L’évolution historique est donc sans cesse rapportée à des destins individuels, dont le plus tragique, celui de Jamal Khashoggi, vient conclure l’ouvrage (chapitre 19 intitulé « meurtre sur le Bosphore »). L’objectif de l’auteure semble donc être d’associer Histoire et histoires, trajectoires des États et destins individuels, tout en distinguant constamment les États et les populations. L’auteure et les personnes qu’elle a interviewées rappellent avec nostalgie une richesse culturelle menacée par l’uniformisation imposée par l’Arabie Saoudite : les vêtements colorés au Pakistan, les monuments datant du Prophète en Arabie Saoudite, les actrices égyptiennes du temps de la gloire du cinéma égyptien, les mouvements féministes en Egypte, etc. Mais à travers cet ouvrage, Kim Ghattas tente aussi de célébrer ceux qui se sont opposés et continuent de s’opposer à l’uniformisation culturelle, au sectarisme, au conservatisme religieux ou encore à l’autoritarisme : le journaliste Jamal Khashoggi et la présentatrice de télévision pakistanaise Mehtab Channa Rashdi, les figures d’intellectuels tels que Nasr Abu Zeid ou Farag Foda, les Saoudiennes qui ont signé une pétition en septembre 2016 pour exiger la fin du système de tutelle masculine…

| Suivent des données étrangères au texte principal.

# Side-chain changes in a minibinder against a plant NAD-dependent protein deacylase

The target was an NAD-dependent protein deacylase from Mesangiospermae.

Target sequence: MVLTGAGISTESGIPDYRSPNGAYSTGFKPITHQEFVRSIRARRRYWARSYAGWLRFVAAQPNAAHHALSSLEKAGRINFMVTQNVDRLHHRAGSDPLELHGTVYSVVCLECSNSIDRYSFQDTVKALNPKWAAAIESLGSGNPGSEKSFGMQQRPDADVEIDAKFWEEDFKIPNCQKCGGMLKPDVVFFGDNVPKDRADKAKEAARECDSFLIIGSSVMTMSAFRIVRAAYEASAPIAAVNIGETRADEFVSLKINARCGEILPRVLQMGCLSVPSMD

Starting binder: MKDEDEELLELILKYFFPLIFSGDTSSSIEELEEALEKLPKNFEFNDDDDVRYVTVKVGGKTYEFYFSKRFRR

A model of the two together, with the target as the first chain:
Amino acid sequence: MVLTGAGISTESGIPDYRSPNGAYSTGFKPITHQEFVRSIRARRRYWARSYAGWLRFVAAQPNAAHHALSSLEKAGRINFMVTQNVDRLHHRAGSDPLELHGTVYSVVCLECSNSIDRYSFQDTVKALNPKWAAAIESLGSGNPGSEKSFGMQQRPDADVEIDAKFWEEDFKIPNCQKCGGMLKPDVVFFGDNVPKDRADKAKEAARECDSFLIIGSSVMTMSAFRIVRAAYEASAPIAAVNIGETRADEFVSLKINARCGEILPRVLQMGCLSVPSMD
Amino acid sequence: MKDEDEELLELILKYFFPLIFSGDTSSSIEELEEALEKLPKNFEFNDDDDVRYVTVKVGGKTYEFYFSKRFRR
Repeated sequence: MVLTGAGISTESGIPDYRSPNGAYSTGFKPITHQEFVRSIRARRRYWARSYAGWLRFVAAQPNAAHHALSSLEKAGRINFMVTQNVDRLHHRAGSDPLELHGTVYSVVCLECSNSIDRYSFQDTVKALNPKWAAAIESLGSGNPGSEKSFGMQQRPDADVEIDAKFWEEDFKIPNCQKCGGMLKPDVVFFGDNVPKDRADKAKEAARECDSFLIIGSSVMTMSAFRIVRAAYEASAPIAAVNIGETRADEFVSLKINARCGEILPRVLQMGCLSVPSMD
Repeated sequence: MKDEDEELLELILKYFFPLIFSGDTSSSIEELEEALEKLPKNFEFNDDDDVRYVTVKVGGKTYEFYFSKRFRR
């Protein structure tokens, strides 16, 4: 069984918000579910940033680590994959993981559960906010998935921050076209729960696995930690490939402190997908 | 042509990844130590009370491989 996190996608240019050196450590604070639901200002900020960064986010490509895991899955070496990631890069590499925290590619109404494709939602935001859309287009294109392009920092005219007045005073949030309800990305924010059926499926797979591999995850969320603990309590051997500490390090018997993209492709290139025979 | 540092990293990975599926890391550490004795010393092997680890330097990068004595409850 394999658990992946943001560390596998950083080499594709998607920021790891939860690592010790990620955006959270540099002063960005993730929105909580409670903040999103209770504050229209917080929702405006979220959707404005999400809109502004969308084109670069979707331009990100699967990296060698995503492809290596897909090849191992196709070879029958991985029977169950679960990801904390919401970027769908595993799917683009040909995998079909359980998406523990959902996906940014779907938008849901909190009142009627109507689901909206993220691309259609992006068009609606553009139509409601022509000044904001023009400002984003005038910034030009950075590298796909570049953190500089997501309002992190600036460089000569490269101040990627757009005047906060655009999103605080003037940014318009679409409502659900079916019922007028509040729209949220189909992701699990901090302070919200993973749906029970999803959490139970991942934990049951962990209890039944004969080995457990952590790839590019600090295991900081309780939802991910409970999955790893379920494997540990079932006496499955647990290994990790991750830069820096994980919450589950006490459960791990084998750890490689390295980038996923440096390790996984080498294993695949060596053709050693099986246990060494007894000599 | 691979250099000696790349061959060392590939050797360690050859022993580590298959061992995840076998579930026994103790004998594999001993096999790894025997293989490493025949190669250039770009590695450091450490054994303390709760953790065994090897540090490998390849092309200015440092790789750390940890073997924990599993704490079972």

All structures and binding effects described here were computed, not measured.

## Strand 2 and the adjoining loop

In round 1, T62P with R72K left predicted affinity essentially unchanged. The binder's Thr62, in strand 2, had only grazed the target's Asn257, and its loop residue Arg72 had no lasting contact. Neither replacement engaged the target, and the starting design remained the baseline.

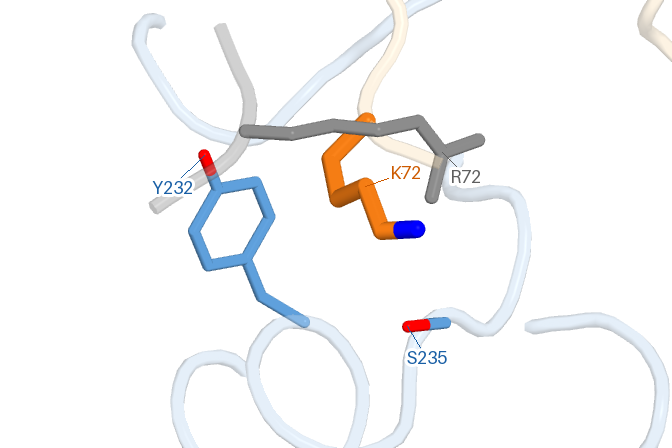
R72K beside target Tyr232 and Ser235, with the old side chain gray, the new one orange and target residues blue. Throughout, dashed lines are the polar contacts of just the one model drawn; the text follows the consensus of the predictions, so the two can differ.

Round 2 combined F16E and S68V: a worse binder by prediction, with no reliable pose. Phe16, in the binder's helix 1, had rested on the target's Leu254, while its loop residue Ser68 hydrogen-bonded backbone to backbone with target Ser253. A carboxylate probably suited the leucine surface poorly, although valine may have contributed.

Cet ouvrage est donc résolument engagé, l’auteure accusant les États iranien et saoudien d’être responsables de la « Black wave » qui depuis 40 ans cherche à effacer les couleurs du Moyen-Orient, à supprimer son histoire et sa diversité culturelle. En donnant à lire une histoire du Moyen-Orient qui célèbre la résistance à ce phénomène, elle semble également vouloir s’opposer à une représentation médiatique qui souligne les événements les plus noirs. 

Sources
  1. Professeur d’arabe et d’études islamiques à l’université du Caire, pour avoir proposé une interprétation du Coran prenant en compte son contexte historique et linguistique et donc considérant que le Coran est créé.